Requirement: Nothing but the lines below from the one that contains "User: Are Ile58" through the one that contains "Tyr98 to Asp near" should be retyped, exactly and including both ends. Do not include pictures.

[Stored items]

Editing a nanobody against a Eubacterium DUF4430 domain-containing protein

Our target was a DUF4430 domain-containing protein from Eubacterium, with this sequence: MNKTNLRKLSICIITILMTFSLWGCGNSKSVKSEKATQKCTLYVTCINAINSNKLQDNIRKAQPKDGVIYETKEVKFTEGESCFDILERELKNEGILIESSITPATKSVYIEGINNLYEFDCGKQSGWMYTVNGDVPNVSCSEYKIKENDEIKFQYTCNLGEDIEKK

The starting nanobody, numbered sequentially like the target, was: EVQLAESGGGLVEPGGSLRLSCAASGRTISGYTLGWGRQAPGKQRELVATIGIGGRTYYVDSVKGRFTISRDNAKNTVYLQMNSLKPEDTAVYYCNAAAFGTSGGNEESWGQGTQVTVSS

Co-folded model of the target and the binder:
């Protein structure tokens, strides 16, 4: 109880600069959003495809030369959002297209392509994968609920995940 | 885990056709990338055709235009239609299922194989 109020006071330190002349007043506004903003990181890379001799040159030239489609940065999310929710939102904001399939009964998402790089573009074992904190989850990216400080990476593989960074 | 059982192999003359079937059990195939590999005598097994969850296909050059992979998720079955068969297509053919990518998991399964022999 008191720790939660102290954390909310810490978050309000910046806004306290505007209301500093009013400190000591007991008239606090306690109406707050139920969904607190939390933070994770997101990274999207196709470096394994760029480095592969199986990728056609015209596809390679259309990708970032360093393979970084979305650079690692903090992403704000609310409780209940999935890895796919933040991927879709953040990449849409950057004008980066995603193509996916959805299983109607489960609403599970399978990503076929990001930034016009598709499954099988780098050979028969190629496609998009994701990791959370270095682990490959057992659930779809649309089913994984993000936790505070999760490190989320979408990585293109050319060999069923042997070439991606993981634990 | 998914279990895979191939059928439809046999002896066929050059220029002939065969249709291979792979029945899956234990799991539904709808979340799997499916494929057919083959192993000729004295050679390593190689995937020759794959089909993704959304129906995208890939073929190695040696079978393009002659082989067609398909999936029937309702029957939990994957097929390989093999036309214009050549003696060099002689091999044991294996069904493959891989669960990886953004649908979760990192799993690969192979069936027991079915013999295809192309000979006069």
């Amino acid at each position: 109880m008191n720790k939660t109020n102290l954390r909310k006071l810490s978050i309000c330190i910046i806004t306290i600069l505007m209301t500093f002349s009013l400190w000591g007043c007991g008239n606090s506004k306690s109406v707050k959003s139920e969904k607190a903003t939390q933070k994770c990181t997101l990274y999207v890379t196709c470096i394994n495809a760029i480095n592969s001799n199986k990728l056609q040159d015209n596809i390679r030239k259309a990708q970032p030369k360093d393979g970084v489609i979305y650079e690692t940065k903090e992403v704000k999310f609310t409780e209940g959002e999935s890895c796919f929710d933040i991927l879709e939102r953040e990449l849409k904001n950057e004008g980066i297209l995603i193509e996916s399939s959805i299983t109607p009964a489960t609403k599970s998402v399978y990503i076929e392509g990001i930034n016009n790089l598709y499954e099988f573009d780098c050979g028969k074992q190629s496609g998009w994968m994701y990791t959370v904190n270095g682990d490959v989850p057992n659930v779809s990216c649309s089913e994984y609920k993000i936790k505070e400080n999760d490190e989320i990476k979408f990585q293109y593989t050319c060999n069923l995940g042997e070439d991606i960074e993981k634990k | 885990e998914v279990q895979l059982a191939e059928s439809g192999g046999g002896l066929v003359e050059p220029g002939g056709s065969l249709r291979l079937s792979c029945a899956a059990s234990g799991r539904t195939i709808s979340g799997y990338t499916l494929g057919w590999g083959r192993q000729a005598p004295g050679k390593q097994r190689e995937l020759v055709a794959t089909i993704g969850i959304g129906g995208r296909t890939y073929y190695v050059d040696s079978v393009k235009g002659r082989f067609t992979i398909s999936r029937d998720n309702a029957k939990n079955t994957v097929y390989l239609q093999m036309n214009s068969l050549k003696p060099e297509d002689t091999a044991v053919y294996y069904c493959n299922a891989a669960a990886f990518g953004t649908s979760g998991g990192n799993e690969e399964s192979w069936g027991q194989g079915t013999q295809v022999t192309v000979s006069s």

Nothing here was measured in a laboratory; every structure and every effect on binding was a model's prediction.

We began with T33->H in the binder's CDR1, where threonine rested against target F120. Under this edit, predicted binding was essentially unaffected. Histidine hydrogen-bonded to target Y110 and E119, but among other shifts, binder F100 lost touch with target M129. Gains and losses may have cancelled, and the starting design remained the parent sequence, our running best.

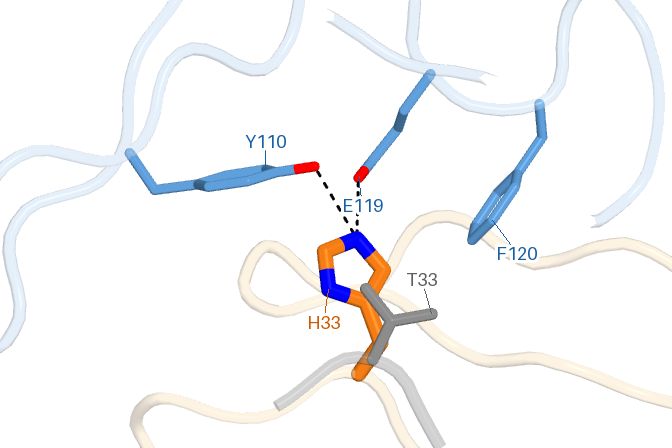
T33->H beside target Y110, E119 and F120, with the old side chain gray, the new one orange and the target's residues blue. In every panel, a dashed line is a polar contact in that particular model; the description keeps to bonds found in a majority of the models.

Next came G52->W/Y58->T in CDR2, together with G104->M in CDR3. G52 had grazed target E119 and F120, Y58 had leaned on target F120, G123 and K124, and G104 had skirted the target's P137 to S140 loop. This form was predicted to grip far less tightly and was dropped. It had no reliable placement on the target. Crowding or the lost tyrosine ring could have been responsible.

* * *

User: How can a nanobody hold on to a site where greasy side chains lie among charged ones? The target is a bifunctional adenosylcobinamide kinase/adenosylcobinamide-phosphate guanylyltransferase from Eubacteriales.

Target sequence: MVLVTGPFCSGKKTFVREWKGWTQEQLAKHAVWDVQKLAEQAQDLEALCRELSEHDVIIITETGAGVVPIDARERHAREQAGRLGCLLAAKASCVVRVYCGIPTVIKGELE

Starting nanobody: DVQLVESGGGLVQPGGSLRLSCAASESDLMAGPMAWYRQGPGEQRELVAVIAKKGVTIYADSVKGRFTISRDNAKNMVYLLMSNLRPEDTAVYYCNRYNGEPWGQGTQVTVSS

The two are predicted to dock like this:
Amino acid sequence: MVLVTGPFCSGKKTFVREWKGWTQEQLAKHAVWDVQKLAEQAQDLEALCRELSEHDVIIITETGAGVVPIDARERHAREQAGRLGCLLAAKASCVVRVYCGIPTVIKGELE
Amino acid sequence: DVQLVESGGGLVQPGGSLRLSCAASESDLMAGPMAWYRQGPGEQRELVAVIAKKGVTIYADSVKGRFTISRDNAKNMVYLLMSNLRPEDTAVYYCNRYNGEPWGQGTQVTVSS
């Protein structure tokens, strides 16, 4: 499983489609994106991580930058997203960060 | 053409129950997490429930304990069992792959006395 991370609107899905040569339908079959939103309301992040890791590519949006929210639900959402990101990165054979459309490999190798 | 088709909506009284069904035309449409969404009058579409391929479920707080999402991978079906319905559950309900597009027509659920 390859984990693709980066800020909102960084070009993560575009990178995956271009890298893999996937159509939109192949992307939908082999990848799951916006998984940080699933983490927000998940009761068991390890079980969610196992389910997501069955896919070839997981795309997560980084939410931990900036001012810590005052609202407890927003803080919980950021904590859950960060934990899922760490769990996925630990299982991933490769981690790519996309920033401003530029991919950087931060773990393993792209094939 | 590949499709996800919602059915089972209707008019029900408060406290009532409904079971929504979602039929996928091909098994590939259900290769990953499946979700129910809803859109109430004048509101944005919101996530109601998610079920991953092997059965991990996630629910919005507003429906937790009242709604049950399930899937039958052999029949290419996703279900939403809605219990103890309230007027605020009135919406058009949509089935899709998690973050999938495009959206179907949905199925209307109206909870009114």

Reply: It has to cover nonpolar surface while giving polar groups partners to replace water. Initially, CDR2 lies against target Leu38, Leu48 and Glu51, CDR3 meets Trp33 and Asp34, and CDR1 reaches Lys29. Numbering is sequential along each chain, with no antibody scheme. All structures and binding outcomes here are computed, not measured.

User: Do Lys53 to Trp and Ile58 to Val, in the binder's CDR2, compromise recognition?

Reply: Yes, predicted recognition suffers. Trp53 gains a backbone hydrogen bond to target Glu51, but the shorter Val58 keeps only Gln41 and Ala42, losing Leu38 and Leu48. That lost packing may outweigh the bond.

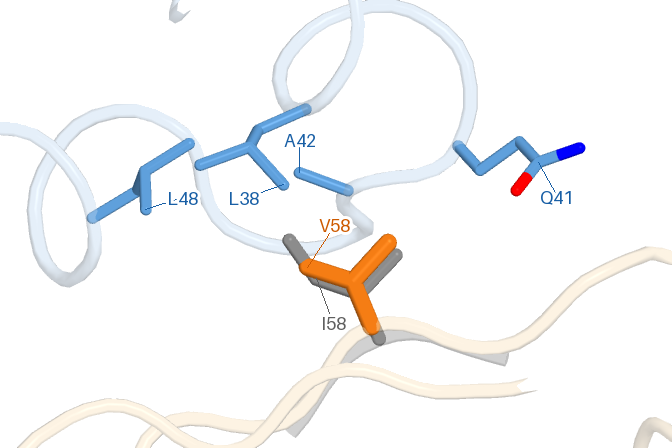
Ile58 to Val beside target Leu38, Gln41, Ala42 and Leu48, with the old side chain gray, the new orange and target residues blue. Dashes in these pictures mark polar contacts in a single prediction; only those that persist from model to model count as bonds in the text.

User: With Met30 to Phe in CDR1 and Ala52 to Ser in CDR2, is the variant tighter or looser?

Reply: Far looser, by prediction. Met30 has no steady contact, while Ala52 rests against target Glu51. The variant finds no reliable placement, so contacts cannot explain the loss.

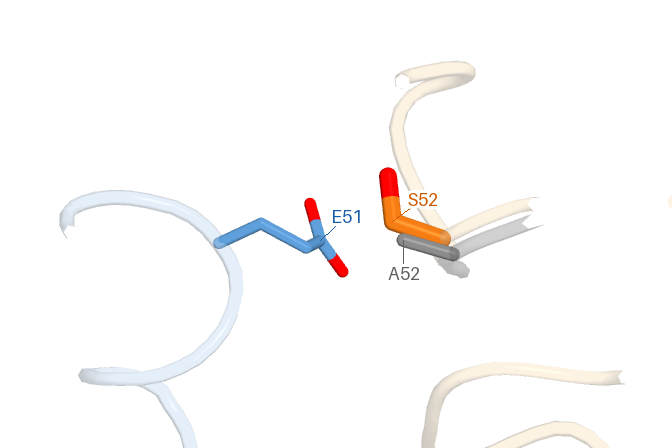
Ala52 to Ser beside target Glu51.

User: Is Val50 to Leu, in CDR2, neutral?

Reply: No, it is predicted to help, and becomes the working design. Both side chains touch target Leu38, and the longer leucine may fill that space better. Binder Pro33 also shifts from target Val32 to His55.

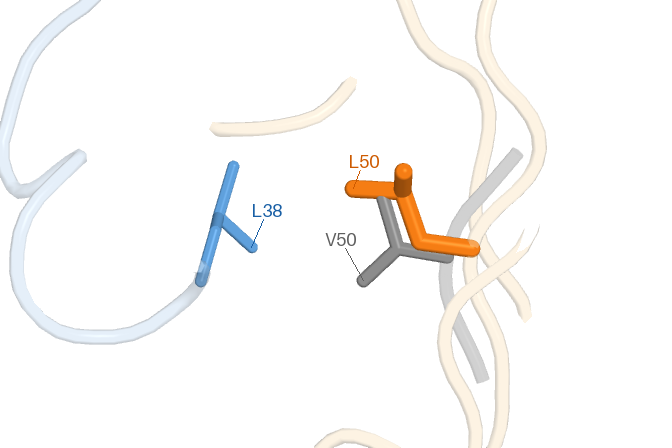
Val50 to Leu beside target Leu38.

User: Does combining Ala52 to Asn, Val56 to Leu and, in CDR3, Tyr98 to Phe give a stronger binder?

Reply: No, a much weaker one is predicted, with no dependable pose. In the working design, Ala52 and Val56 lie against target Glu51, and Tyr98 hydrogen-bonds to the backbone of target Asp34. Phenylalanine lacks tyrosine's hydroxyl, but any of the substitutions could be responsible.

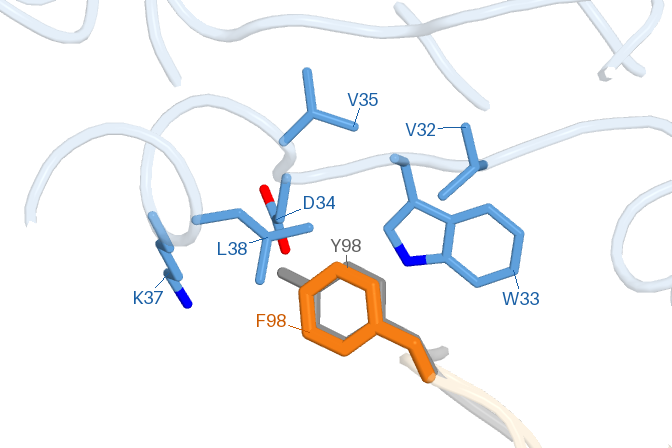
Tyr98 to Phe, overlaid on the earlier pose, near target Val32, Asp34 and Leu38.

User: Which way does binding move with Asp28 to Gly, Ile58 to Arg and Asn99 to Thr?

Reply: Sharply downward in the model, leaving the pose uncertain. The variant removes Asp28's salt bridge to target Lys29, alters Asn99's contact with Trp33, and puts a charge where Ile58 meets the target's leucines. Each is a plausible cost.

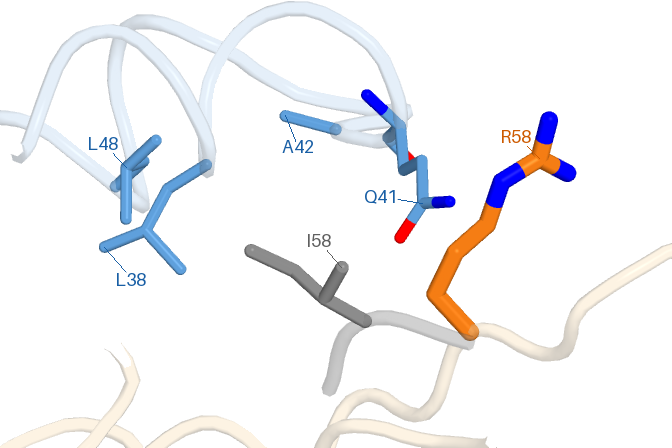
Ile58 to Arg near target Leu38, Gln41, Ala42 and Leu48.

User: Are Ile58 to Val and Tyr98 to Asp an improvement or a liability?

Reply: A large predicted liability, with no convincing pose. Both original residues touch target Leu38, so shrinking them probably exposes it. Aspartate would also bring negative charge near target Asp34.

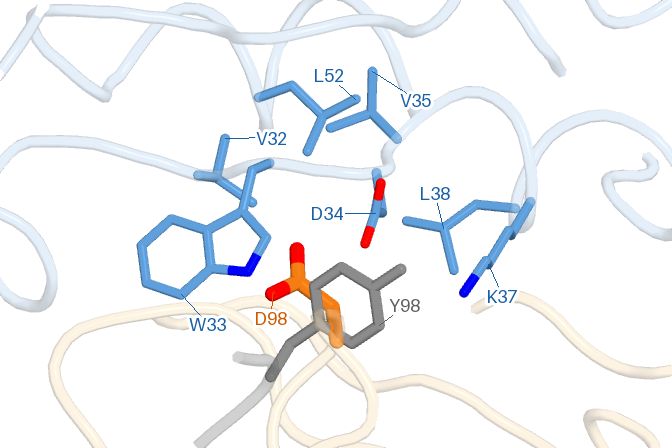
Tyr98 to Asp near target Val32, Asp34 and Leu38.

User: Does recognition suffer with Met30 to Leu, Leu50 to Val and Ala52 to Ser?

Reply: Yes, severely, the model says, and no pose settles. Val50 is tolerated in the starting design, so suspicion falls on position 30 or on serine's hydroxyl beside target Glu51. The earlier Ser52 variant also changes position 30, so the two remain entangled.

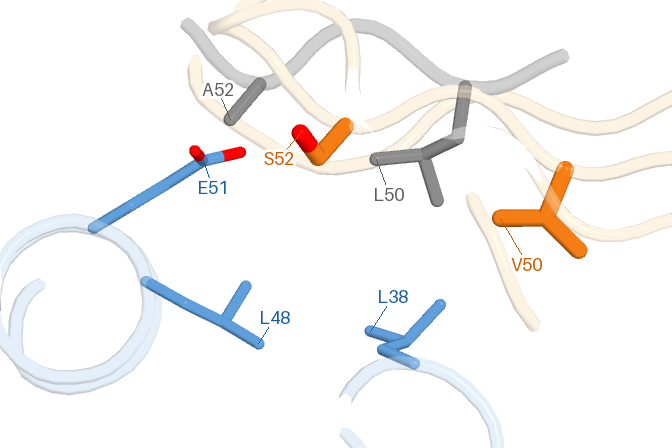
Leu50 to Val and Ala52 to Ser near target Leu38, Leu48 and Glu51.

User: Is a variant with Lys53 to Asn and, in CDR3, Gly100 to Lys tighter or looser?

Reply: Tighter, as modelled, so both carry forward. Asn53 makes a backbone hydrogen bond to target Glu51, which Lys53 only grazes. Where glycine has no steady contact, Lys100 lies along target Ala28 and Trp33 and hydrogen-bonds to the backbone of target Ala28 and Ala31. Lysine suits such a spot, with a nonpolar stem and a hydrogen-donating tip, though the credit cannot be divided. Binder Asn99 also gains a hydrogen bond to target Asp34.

--

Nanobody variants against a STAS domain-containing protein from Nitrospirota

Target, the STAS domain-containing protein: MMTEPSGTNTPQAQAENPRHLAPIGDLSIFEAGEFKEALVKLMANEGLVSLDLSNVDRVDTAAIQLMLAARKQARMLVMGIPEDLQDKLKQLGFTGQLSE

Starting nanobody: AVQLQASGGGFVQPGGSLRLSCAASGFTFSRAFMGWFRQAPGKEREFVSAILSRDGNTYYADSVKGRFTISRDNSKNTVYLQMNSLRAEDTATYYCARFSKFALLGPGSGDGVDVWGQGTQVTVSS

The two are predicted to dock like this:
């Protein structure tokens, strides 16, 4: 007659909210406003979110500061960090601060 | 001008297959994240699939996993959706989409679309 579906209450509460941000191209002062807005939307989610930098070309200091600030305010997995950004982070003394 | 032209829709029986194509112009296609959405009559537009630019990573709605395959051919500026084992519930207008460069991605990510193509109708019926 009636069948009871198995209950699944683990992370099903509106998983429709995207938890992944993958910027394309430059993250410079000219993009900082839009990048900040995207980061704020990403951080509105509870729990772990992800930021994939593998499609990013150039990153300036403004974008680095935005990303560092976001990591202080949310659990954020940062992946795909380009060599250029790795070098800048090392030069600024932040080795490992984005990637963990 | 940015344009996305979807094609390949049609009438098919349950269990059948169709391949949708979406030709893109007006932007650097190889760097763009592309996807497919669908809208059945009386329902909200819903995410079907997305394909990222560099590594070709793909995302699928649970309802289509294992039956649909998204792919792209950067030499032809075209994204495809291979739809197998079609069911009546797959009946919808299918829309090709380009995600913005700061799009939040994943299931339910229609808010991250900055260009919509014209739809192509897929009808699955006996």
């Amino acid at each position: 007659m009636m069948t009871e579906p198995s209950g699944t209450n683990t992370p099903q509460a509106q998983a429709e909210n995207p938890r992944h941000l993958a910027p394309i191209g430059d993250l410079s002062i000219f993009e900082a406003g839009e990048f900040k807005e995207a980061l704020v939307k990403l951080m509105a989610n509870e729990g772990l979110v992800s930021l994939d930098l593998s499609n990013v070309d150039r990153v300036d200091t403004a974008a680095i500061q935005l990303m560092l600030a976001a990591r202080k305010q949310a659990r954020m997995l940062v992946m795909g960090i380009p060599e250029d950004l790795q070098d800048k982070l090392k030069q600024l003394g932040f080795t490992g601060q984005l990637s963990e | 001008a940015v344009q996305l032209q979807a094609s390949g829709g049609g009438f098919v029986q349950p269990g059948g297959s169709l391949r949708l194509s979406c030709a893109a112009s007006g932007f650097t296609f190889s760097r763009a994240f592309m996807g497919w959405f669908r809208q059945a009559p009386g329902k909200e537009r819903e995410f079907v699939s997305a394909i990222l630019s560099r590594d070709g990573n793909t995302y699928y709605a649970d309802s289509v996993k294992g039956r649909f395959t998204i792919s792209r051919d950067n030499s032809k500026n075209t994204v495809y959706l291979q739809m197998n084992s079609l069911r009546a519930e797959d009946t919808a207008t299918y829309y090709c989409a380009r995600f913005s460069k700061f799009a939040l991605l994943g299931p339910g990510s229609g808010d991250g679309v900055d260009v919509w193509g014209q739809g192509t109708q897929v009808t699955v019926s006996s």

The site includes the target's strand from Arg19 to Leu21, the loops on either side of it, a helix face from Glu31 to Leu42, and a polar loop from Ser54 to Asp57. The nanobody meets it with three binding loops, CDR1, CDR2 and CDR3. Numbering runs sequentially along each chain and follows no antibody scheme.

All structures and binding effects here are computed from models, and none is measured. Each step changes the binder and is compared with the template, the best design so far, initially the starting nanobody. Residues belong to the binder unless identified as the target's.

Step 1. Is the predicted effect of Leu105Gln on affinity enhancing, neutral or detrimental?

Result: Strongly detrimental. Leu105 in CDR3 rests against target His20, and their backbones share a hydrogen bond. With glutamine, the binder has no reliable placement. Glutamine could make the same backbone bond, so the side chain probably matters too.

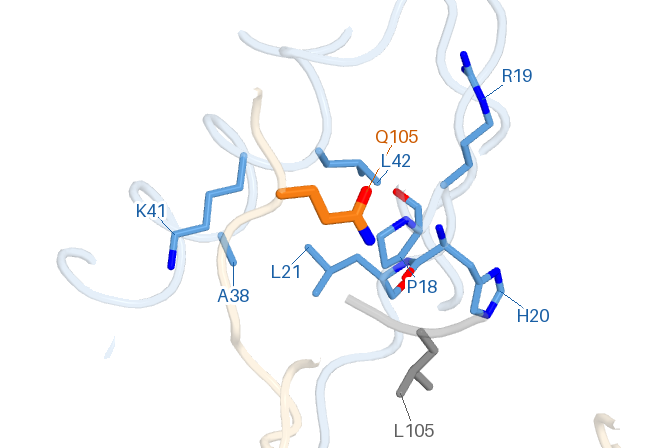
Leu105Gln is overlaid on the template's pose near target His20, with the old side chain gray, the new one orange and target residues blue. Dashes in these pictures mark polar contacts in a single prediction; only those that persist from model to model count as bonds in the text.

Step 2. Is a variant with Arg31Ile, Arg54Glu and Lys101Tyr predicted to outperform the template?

Answer:
User: Are Ile58 to Val and Tyr98 to Asp an improvement or a liability?

Reply: A large predicted liability, with no convincing pose. Both original residues touch target Leu38, so shrinking them probably exposes it. Aspartate would also bring negative charge near target Asp34.

Tyr98 to Asp near target Val32, Asp34 and Leu38.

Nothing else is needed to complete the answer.